Problems such as latency, raising 5xx HTTP responses (error rate), or, in general, any failures that might exasperate internal and external clients are in this category. We can leverage SLOs to define what is important by ensuring that alerts have the right priorities set according to the severity of the problem. If there are many alerts that seem similar to each other, no one can focus on what’s important. Reference the key principles of actionable alerts, such as routing them to the right people at the right time, providing context, giving clues to start investigating, and solving the issue.

4. Collect data and regularly review alert reports

To identify an alert fatigue problem, don’t wait for employees (or customers) to complain – collect data. Tying everything to a consolidated alerting solution like Opsgenie allows you to trace the alert’s lifecycle as well as evaluate on-call and service performance. These tools provide key metrics such as alerts per priority, daily created alerts, alert sources over a period of time, mean time to acknowledge, mean time to resolve, and more. Over time, this data can be used to assess various indicators of alert fatigue. 

Based on your findings, respond with actions like adjusting the thresholds, changing priorities, alert grouping, and deleting unnecessary alerts. For example, if there are a lot of alerts that can be traced to no action, and also no impact, get rid of them. 

5. Create a culture of “effective alerting”

Culture change is key in truly solving the alert fatigue and management buy-in, and support is imperative. Share key statistics with management stakeholders to justify the extra effort needed to work on the alerting. Once management is on board, introduce useful routines to create the alerting culture that all on-call teams need. There are a few ways to do this: regular meetings with the team to go over alerts, reducing repetitive alerts, and holding engineers responsible for taking corrective actions that are long-term solutions. Finally, always remember to ask for feedback from teams on a regular basis to get a pulse on how they’re feeling. Every team is unique in its own way, and you can use that to the team’s advantage to create an alerting culture that works for them. 
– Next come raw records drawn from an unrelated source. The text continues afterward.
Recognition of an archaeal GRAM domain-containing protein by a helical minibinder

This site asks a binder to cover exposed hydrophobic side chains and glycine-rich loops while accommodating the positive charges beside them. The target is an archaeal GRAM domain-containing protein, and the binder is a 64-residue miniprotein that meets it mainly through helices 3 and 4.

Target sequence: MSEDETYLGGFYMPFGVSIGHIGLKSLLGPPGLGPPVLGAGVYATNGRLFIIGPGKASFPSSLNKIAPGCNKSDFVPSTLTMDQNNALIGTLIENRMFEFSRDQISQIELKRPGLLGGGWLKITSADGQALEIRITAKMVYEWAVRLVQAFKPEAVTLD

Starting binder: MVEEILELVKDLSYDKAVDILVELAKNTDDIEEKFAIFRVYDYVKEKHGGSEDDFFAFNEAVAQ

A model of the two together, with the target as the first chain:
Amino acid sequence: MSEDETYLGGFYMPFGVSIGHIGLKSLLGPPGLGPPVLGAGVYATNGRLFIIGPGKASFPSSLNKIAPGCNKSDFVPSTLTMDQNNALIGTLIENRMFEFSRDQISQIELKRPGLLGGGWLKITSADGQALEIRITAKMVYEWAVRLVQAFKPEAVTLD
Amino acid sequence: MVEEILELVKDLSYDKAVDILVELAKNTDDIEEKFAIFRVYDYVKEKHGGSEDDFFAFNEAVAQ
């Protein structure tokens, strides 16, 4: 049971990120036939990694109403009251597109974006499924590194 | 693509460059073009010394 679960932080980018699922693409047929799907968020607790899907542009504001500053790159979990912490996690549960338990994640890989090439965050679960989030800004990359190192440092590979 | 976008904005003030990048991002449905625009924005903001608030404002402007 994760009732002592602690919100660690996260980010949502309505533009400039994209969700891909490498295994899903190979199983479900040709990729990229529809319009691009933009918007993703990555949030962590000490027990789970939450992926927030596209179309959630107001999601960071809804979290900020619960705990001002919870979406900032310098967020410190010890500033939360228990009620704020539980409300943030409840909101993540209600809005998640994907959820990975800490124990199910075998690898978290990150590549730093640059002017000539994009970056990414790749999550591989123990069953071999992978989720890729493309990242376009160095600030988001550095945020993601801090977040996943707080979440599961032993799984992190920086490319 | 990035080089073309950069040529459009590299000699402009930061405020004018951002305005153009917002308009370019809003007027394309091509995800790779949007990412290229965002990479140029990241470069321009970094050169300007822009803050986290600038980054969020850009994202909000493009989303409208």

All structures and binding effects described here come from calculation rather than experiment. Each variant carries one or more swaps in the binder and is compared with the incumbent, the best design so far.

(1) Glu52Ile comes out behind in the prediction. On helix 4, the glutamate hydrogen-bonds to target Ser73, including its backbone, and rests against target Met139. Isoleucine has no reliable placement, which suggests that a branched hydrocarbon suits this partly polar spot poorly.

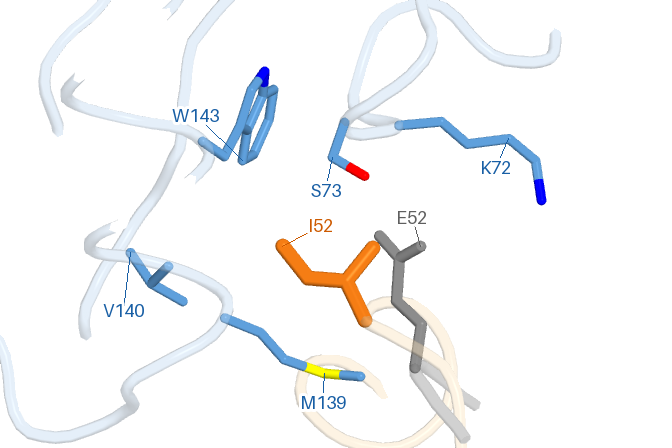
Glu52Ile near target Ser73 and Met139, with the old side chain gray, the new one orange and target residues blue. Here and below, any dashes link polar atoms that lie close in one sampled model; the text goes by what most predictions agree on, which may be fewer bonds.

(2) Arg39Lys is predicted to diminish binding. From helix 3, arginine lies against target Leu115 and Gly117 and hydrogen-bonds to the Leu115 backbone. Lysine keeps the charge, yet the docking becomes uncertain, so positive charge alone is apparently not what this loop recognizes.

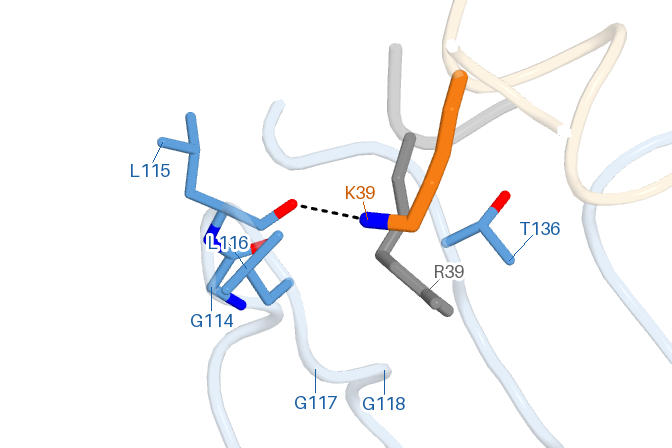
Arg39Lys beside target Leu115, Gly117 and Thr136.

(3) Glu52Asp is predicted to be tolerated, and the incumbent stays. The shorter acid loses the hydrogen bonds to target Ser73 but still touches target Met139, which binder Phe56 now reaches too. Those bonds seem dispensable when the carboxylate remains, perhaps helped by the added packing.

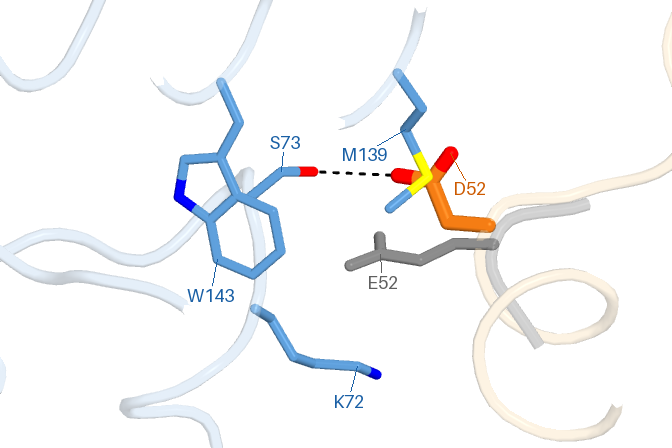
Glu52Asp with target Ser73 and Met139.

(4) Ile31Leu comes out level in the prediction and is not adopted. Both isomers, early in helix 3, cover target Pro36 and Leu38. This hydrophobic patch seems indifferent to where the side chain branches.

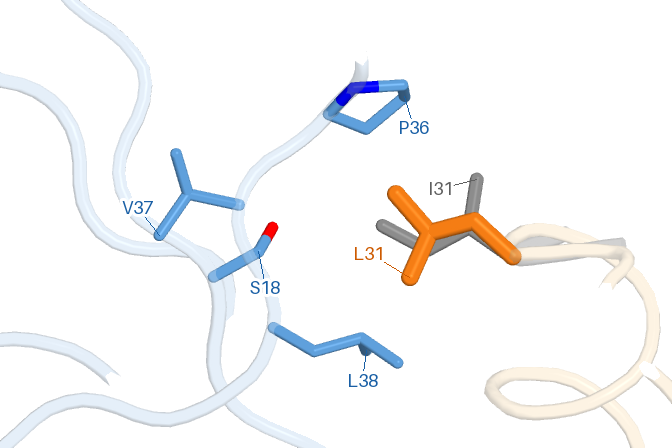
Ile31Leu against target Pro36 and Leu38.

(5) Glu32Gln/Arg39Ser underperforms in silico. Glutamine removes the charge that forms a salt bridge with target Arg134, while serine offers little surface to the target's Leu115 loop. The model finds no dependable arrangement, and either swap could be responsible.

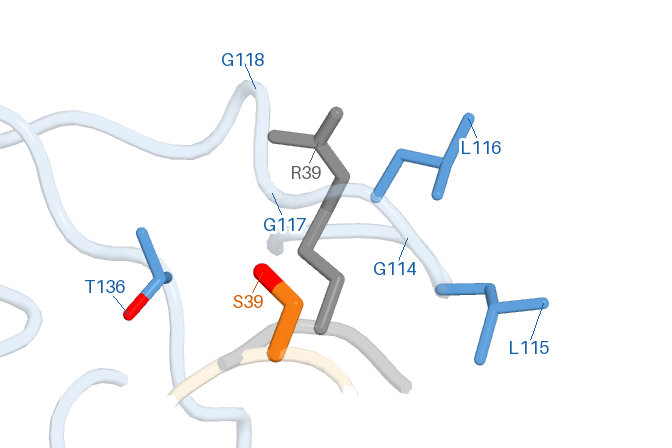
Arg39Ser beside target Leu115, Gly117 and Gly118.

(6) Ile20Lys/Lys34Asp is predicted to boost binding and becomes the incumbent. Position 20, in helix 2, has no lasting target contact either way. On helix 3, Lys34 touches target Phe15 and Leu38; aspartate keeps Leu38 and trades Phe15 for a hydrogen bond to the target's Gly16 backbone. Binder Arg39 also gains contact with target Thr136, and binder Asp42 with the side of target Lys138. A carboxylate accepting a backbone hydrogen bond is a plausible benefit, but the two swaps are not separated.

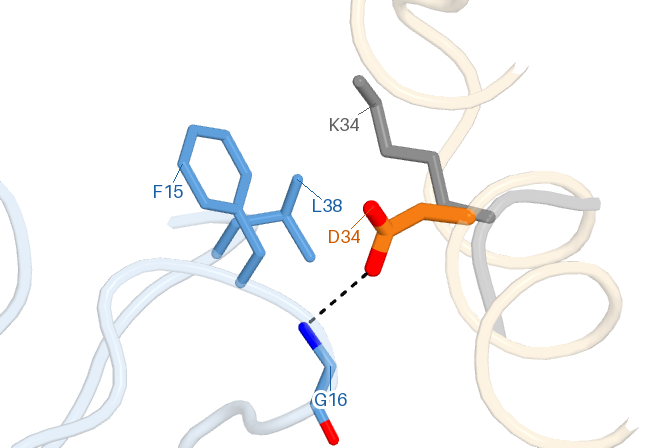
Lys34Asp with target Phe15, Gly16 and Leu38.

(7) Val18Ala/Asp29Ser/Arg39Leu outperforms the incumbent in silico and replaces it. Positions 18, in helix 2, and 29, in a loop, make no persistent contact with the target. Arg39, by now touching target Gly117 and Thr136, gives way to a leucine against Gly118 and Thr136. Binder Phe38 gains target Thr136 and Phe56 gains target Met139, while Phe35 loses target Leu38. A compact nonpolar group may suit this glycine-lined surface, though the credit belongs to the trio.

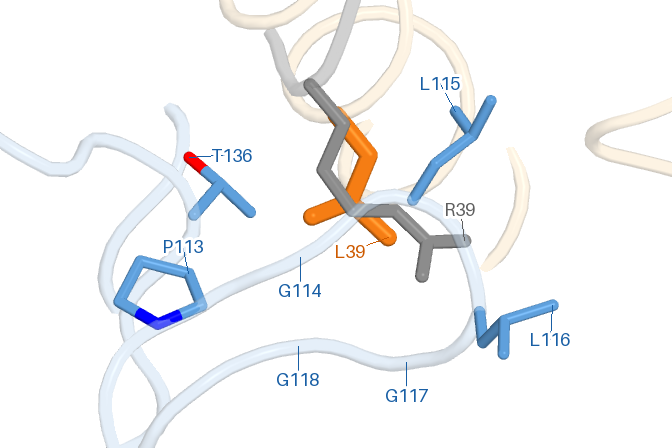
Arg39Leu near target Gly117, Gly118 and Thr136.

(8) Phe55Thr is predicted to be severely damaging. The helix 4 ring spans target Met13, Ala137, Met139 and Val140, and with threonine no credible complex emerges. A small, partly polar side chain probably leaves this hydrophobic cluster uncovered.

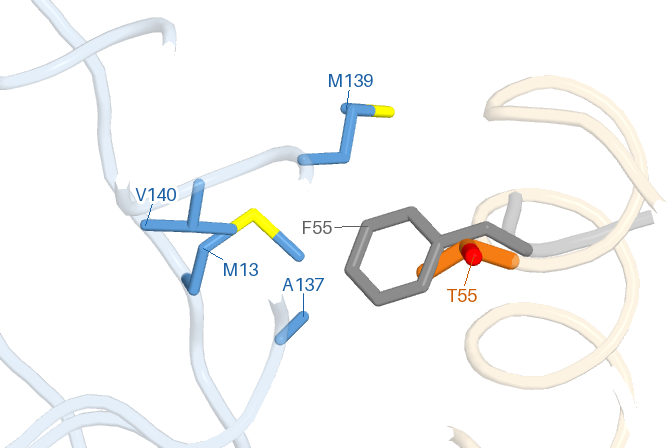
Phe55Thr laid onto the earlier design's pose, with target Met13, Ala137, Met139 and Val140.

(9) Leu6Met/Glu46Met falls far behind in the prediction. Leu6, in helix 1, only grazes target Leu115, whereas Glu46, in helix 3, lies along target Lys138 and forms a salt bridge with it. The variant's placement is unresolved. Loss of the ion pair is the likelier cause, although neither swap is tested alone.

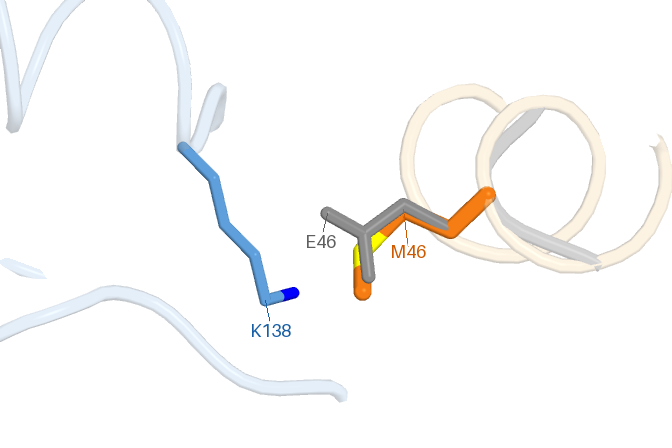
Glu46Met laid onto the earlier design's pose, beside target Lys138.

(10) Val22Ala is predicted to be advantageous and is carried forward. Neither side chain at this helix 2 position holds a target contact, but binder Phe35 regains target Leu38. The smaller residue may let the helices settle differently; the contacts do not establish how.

Remember, fast fixes won’t solve the problem of alert fatigue; taking proactive actions for each of the principles outlined above helps get at the root of the issue. Start small by introducing these five tactics slowly. Then, after implementation, regularly review the alerting reports and, most importantly, create an effective alerting culture. The fight against alert fatigue isn’t a short one, and it requires everyone’s participation and learning from mistakes and achievements.